=== Section Start ===
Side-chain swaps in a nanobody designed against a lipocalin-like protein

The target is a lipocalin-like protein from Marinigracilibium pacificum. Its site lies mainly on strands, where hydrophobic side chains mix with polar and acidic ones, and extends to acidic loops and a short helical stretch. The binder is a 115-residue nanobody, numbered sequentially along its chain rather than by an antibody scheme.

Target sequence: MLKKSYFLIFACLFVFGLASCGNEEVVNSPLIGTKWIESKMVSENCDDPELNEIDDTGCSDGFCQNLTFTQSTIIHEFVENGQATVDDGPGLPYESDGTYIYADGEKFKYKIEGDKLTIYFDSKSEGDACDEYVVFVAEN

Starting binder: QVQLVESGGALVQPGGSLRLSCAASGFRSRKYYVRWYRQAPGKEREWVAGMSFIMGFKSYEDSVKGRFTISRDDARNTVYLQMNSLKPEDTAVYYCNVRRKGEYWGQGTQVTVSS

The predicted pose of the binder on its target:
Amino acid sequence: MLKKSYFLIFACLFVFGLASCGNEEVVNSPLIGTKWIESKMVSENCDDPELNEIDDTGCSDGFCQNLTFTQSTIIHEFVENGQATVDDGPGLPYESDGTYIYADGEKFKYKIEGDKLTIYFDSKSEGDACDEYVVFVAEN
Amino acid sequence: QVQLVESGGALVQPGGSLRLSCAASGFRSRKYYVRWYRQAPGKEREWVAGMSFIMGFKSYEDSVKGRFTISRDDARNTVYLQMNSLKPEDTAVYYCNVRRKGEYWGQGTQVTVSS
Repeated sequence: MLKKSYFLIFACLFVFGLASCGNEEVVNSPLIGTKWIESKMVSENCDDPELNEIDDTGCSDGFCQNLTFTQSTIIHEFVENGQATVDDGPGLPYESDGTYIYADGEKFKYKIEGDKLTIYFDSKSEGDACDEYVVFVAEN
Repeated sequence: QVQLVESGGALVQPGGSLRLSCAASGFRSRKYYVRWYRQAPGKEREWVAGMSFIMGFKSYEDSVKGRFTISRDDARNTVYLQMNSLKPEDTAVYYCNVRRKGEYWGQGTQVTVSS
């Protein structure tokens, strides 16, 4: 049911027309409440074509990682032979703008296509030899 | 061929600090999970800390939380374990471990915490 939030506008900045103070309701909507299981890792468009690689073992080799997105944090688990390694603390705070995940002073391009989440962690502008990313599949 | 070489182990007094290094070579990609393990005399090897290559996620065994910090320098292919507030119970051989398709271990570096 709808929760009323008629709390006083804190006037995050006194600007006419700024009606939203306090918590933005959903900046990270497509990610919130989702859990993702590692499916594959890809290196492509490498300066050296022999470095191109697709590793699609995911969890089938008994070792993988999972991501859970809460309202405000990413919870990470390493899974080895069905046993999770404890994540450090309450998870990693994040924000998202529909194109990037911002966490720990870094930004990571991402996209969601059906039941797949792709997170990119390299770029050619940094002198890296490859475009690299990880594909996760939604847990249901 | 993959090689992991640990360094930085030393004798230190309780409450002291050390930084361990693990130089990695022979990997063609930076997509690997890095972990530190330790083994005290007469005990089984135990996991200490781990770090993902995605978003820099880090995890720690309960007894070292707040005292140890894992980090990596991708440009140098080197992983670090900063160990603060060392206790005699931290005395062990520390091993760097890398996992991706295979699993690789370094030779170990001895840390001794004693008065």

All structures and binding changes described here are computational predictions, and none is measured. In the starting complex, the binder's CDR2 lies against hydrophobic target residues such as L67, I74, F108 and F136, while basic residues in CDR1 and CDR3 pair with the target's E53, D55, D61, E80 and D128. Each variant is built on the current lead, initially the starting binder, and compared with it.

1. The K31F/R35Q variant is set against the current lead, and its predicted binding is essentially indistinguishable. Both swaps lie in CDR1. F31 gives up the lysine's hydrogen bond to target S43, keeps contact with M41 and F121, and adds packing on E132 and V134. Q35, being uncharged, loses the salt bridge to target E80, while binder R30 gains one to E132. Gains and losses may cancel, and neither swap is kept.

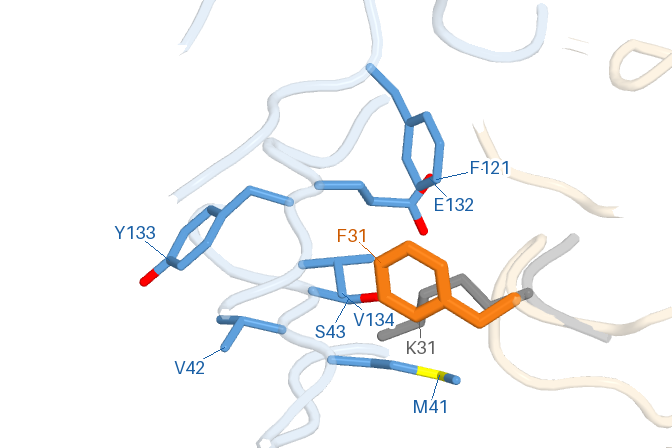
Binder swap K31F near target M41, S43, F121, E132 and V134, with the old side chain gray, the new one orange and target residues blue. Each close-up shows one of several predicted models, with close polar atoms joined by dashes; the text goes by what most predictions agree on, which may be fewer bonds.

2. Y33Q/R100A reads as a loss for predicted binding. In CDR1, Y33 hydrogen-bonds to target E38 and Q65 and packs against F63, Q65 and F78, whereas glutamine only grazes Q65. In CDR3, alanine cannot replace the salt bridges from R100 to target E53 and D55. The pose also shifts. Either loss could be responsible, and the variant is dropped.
=== Section End ===
YOUR ASSIGNMENT = Would you return the material exactly, images excluded?

RESULT =
Side-chain swaps in a nanobody designed against a lipocalin-like protein

The target is a lipocalin-like protein from Marinigracilibium pacificum. Its site lies mainly on strands, where hydrophobic side chains mix with polar and acidic ones, and extends to acidic loops and a short helical stretch. The binder is a 115-residue nanobody, numbered sequentially along its chain rather than by an antibody scheme.

Target sequence: MLKKSYFLIFACLFVFGLASCGNEEVVNSPLIGTKWIESKMVSENCDDPELNEIDDTGCSDGFCQNLTFTQSTIIHEFVENGQATVDDGPGLPYESDGTYIYADGEKFKYKIEGDKLTIYFDSKSEGDACDEYVVFVAEN

Starting binder: QVQLVESGGALVQPGGSLRLSCAASGFRSRKYYVRWYRQAPGKEREWVAGMSFIMGFKSYEDSVKGRFTISRDDARNTVYLQMNSLKPEDTAVYYCNVRRKGEYWGQGTQVTVSS

The predicted pose of the binder on its target:
Amino acid sequence: MLKKSYFLIFACLFVFGLASCGNEEVVNSPLIGTKWIESKMVSENCDDPELNEIDDTGCSDGFCQNLTFTQSTIIHEFVENGQATVDDGPGLPYESDGTYIYADGEKFKYKIEGDKLTIYFDSKSEGDACDEYVVFVAEN
Amino acid sequence: QVQLVESGGALVQPGGSLRLSCAASGFRSRKYYVRWYRQAPGKEREWVAGMSFIMGFKSYEDSVKGRFTISRDDARNTVYLQMNSLKPEDTAVYYCNVRRKGEYWGQGTQVTVSS
Repeated sequence: MLKKSYFLIFACLFVFGLASCGNEEVVNSPLIGTKWIESKMVSENCDDPELNEIDDTGCSDGFCQNLTFTQSTIIHEFVENGQATVDDGPGLPYESDGTYIYADGEKFKYKIEGDKLTIYFDSKSEGDACDEYVVFVAEN
Repeated sequence: QVQLVESGGALVQPGGSLRLSCAASGFRSRKYYVRWYRQAPGKEREWVAGMSFIMGFKSYEDSVKGRFTISRDDARNTVYLQMNSLKPEDTAVYYCNVRRKGEYWGQGTQVTVSS
């Protein structure tokens, strides 16, 4: 049911027309409440074509990682032979703008296509030899 | 061929600090999970800390939380374990471990915490 939030506008900045103070309701909507299981890792468009690689073992080799997105944090688990390694603390705070995940002073391009989440962690502008990313599949 | 070489182990007094290094070579990609393990005399090897290559996620065994910090320098292919507030119970051989398709271990570096 709808929760009323008629709390006083804190006037995050006194600007006419700024009606939203306090918590933005959903900046990270497509990610919130989702859990993702590692499916594959890809290196492509490498300066050296022999470095191109697709590793699609995911969890089938008994070792993988999972991501859970809460309202405000990413919870990470390493899974080895069905046993999770404890994540450090309450998870990693994040924000998202529909194109990037911002966490720990870094930004990571991402996209969601059906039941797949792709997170990119390299770029050619940094002198890296490859475009690299990880594909996760939604847990249901 | 993959090689992991640990360094930085030393004798230190309780409450002291050390930084361990693990130089990695022979990997063609930076997509690997890095972990530190330790083994005290007469005990089984135990996991200490781990770090993902995605978003820099880090995890720690309960007894070292707040005292140890894992980090990596991708440009140098080197992983670090900063160990603060060392206790005699931290005395062990520390091993760097890398996992991706295979699993690789370094030779170990001895840390001794004693008065």

All structures and binding changes described here are computational predictions, and none is measured. In the starting complex, the binder's CDR2 lies against hydrophobic target residues such as L67, I74, F108 and F136, while basic residues in CDR1 and CDR3 pair with the target's E53, D55, D61, E80 and D128. Each variant is built on the current lead, initially the starting binder, and compared with it.

1. The K31F/R35Q variant is set against the current lead, and its predicted binding is essentially indistinguishable. Both swaps lie in CDR1. F31 gives up the lysine's hydrogen bond to target S43, keeps contact with M41 and F121, and adds packing on E132 and V134. Q35, being uncharged, loses the salt bridge to target E80, while binder R30 gains one to E132. Gains and losses may cancel, and neither swap is kept.

Binder swap K31F near target M41, S43, F121, E132 and V134, with the old side chain gray, the new one orange and target residues blue. Each close-up shows one of several predicted models, with close polar atoms joined by dashes; the text goes by what most predictions agree on, which may be fewer bonds.

2. Y33Q/R100A reads as a loss for predicted binding. In CDR1, Y33 hydrogen-bonds to target E38 and Q65 and packs against F63, Q65 and F78, whereas glutamine only grazes Q65. In CDR3, alanine cannot replace the salt bridges from R100 to target E53 and D55. The pose also shifts. Either loss could be responsible, and the variant is dropped.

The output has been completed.